● **Exercise description**: Would you please copy the part of the material below that opens with the line containing "## Around target Phe49 and Tyr24" and closes with the line containing "Leucine in place of Ile40 and"? Copy it exactly, and only it.

----- Data for this exercise

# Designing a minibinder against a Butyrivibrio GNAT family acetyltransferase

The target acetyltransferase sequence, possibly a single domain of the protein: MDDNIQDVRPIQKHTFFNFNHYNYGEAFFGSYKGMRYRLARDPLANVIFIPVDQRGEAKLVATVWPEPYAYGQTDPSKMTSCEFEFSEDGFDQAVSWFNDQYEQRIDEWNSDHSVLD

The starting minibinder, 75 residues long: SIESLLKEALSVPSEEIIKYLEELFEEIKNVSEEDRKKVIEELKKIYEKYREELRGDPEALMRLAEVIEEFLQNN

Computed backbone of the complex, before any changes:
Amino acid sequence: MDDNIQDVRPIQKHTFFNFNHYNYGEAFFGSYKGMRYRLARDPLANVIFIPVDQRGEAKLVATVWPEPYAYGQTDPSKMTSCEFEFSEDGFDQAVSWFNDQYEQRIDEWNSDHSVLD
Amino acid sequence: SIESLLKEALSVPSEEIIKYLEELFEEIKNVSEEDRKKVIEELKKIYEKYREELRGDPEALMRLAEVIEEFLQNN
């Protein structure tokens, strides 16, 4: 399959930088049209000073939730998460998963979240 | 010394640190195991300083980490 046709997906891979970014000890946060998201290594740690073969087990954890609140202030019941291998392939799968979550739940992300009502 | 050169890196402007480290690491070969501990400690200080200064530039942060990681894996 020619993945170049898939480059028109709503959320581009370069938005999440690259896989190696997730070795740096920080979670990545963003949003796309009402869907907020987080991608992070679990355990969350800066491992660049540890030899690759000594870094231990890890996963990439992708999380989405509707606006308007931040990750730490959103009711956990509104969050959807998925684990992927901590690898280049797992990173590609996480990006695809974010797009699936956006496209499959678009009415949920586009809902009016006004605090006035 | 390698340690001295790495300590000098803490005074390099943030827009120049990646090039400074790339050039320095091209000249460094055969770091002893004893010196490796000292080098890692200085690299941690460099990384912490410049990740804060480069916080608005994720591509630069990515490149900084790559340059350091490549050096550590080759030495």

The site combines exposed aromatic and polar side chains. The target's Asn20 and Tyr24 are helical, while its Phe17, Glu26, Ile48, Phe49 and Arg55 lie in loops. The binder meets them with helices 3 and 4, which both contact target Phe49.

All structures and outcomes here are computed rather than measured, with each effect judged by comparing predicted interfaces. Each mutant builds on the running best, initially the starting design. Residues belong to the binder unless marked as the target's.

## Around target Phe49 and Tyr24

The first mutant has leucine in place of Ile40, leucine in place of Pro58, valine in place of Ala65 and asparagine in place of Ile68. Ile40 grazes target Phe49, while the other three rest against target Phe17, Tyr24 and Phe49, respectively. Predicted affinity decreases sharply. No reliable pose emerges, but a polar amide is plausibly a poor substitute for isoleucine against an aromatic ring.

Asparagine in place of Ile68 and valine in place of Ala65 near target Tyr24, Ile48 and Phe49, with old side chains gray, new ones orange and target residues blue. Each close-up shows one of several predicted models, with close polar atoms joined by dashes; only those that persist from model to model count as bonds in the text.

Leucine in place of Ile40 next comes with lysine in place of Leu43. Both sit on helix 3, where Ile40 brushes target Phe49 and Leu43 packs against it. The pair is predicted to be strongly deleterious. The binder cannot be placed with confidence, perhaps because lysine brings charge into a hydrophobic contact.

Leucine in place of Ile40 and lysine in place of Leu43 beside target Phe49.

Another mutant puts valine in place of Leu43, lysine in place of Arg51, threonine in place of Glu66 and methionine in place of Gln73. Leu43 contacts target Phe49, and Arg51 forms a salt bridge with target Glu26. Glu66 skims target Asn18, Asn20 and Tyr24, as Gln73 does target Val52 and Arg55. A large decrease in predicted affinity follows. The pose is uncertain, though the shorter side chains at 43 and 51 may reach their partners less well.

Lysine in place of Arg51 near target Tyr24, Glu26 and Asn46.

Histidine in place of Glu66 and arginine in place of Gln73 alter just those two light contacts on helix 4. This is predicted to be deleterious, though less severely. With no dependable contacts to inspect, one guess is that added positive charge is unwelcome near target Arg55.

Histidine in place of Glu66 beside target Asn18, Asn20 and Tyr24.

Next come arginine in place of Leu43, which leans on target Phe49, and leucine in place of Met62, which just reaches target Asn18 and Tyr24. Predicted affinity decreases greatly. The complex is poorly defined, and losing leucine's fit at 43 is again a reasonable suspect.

----------
----- Data for this exercise

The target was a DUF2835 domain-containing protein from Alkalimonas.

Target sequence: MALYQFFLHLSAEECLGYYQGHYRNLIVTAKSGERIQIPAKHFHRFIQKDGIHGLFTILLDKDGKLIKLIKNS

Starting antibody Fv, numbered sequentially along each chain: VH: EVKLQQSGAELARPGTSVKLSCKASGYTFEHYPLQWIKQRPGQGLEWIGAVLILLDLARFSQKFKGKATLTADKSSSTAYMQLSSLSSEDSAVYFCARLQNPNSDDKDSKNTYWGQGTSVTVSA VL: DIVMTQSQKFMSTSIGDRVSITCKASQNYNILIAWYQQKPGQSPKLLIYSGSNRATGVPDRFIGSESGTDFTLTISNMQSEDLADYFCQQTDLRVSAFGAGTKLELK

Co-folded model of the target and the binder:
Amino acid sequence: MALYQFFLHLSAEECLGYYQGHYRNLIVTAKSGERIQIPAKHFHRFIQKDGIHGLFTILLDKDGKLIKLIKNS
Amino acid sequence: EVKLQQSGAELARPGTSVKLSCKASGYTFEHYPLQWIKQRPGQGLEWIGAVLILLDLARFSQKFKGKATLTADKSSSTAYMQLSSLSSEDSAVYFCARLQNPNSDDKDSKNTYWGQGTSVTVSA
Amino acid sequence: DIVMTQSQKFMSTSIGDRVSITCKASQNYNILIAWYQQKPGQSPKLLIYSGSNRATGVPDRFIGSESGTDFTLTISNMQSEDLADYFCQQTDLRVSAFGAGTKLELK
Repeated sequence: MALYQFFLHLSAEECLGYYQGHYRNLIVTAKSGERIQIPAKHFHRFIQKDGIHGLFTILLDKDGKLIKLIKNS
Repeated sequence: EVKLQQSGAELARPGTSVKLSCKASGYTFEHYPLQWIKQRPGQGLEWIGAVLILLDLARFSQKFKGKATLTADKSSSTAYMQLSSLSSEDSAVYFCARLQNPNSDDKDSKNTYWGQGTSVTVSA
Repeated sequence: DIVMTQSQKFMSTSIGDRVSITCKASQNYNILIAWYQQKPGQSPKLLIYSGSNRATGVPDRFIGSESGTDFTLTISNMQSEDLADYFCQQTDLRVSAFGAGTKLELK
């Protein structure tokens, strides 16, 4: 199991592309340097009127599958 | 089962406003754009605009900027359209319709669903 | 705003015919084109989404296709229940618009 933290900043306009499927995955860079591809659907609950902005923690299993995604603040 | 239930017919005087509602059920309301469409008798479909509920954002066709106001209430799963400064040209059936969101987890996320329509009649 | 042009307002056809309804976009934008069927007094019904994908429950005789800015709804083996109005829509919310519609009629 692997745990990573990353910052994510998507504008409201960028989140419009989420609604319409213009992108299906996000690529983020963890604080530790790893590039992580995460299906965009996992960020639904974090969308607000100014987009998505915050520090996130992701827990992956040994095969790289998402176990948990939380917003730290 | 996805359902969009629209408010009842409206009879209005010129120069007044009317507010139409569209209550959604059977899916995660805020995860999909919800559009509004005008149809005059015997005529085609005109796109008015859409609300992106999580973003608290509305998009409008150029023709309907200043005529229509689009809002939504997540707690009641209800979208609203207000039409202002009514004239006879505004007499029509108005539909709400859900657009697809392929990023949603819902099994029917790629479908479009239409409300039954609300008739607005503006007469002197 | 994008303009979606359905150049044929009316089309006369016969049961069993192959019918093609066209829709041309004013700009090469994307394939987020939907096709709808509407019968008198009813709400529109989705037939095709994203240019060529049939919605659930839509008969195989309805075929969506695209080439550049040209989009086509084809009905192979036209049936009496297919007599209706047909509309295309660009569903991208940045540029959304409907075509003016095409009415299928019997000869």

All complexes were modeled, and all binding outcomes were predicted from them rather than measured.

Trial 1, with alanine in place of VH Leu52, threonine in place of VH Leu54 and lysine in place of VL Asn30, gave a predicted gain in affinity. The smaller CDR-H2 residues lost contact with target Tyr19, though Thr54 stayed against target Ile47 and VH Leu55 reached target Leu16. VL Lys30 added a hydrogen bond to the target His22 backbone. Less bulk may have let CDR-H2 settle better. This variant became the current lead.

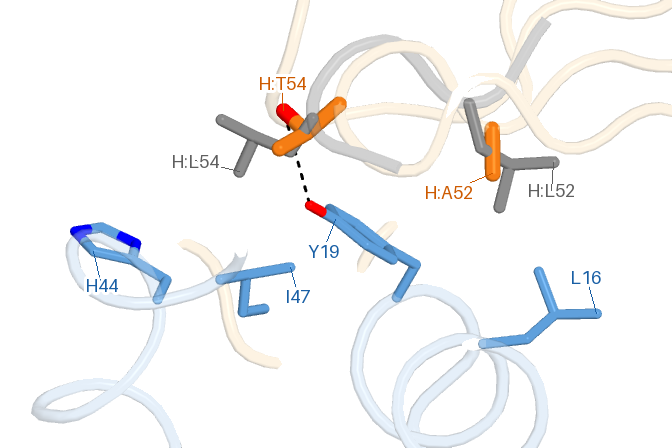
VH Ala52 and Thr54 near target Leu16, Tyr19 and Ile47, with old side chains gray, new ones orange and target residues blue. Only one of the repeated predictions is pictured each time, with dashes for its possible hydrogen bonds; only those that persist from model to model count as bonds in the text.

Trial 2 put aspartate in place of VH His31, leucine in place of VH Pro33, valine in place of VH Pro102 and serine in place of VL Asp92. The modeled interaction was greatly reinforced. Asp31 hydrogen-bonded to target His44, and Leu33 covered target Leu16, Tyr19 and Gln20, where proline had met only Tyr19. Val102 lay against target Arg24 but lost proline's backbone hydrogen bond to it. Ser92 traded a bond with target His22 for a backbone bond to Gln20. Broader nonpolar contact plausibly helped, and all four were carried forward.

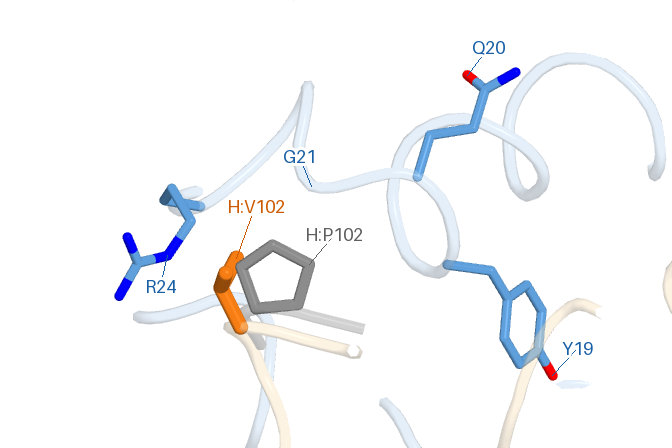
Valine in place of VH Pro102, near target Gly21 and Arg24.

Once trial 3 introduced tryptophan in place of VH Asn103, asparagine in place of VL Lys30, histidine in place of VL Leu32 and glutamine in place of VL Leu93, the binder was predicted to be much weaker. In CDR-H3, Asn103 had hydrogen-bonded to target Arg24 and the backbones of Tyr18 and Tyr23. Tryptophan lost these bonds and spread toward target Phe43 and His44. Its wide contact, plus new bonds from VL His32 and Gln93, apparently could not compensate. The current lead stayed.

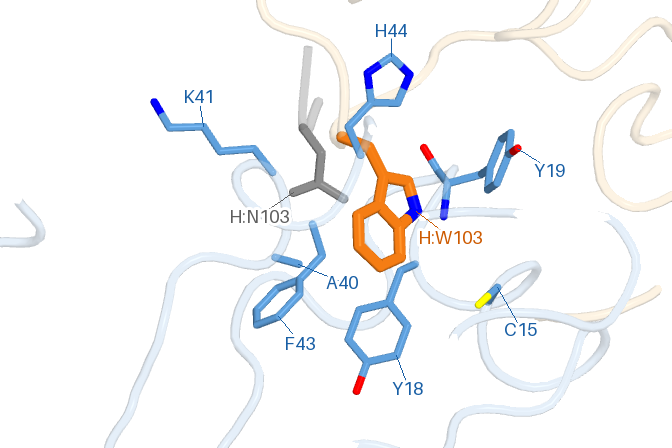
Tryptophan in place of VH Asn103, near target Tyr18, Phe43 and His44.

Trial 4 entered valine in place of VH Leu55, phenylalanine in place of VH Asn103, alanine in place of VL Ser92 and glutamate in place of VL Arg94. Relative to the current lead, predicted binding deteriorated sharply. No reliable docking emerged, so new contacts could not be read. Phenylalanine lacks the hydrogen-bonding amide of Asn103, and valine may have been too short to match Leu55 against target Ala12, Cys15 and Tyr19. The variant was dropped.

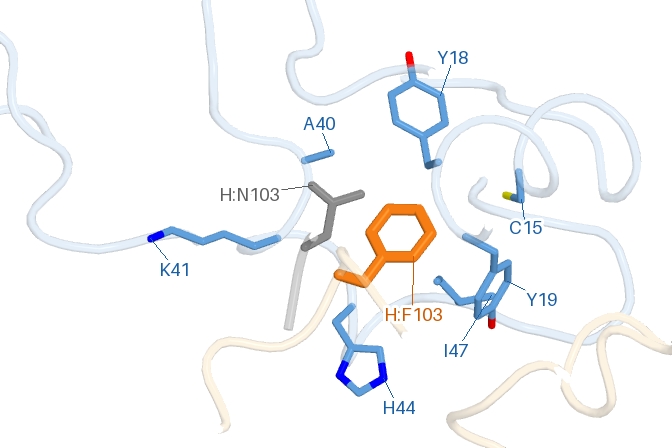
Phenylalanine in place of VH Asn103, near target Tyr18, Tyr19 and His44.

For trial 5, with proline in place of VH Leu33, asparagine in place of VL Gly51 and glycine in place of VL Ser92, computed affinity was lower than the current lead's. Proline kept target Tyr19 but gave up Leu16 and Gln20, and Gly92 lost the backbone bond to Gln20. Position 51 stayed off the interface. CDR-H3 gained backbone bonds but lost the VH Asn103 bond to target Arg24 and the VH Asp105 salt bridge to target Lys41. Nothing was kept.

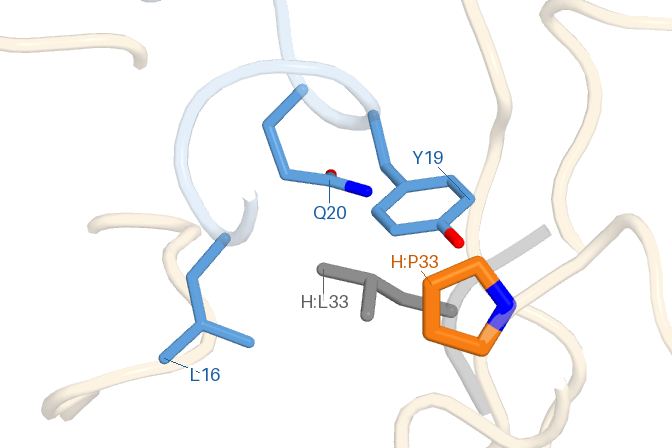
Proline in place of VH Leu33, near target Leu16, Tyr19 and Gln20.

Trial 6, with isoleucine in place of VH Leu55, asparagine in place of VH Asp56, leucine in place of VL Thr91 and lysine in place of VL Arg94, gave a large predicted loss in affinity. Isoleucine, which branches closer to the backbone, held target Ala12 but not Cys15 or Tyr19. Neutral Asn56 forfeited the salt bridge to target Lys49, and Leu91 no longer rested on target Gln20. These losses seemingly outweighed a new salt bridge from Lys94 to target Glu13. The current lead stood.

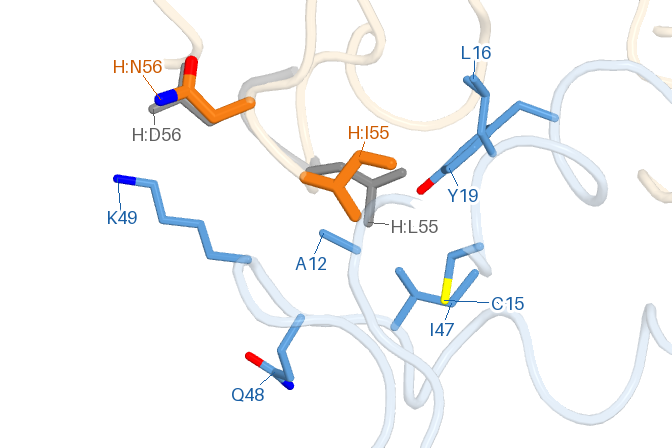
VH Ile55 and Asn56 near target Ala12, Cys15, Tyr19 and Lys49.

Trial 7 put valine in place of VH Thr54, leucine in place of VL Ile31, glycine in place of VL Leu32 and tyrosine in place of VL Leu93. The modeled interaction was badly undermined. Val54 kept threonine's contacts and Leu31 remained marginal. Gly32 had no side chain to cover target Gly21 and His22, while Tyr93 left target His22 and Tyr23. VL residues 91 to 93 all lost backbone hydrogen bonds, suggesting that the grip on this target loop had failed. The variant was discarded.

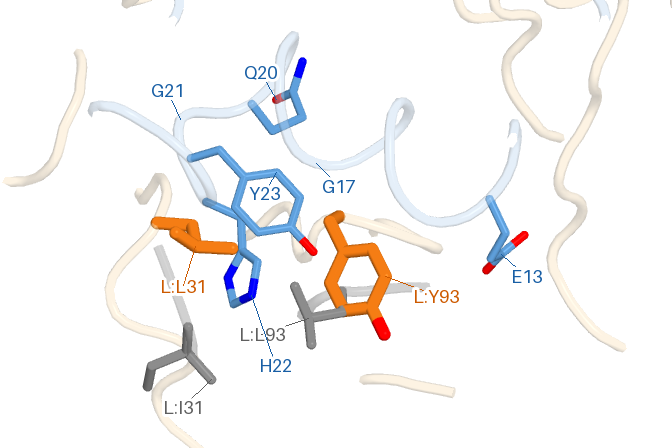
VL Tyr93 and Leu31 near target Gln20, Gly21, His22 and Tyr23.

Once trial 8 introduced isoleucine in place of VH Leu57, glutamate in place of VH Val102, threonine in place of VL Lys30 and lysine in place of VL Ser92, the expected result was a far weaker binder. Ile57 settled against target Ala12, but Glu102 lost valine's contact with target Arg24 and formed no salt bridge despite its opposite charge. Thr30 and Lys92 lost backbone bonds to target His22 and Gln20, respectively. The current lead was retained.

----------

● **Exercise answer**:
## Around target Phe49 and Tyr24

The first mutant has leucine in place of Ile40, leucine in place of Pro58, valine in place of Ala65 and asparagine in place of Ile68. Ile40 grazes target Phe49, while the other three rest against target Phe17, Tyr24 and Phe49, respectively. Predicted affinity decreases sharply. No reliable pose emerges, but a polar amide is plausibly a poor substitute for isoleucine against an aromatic ring.

Asparagine in place of Ile68 and valine in place of Ala65 near target Tyr24, Ile48 and Phe49, with old side chains gray, new ones orange and target residues blue. Each close-up shows one of several predicted models, with close polar atoms joined by dashes; only those that persist from model to model count as bonds in the text.

Leucine in place of Ile40 next comes with lysine in place of Leu43. Both sit on helix 3, where Ile40 brushes target Phe49 and Leu43 packs against it. The pair is predicted to be strongly deleterious. The binder cannot be placed with confidence, perhaps because lysine brings charge into a hydrophobic contact.

Leucine in place of Ile40 and lysine in place of Leu43 beside target Phe49.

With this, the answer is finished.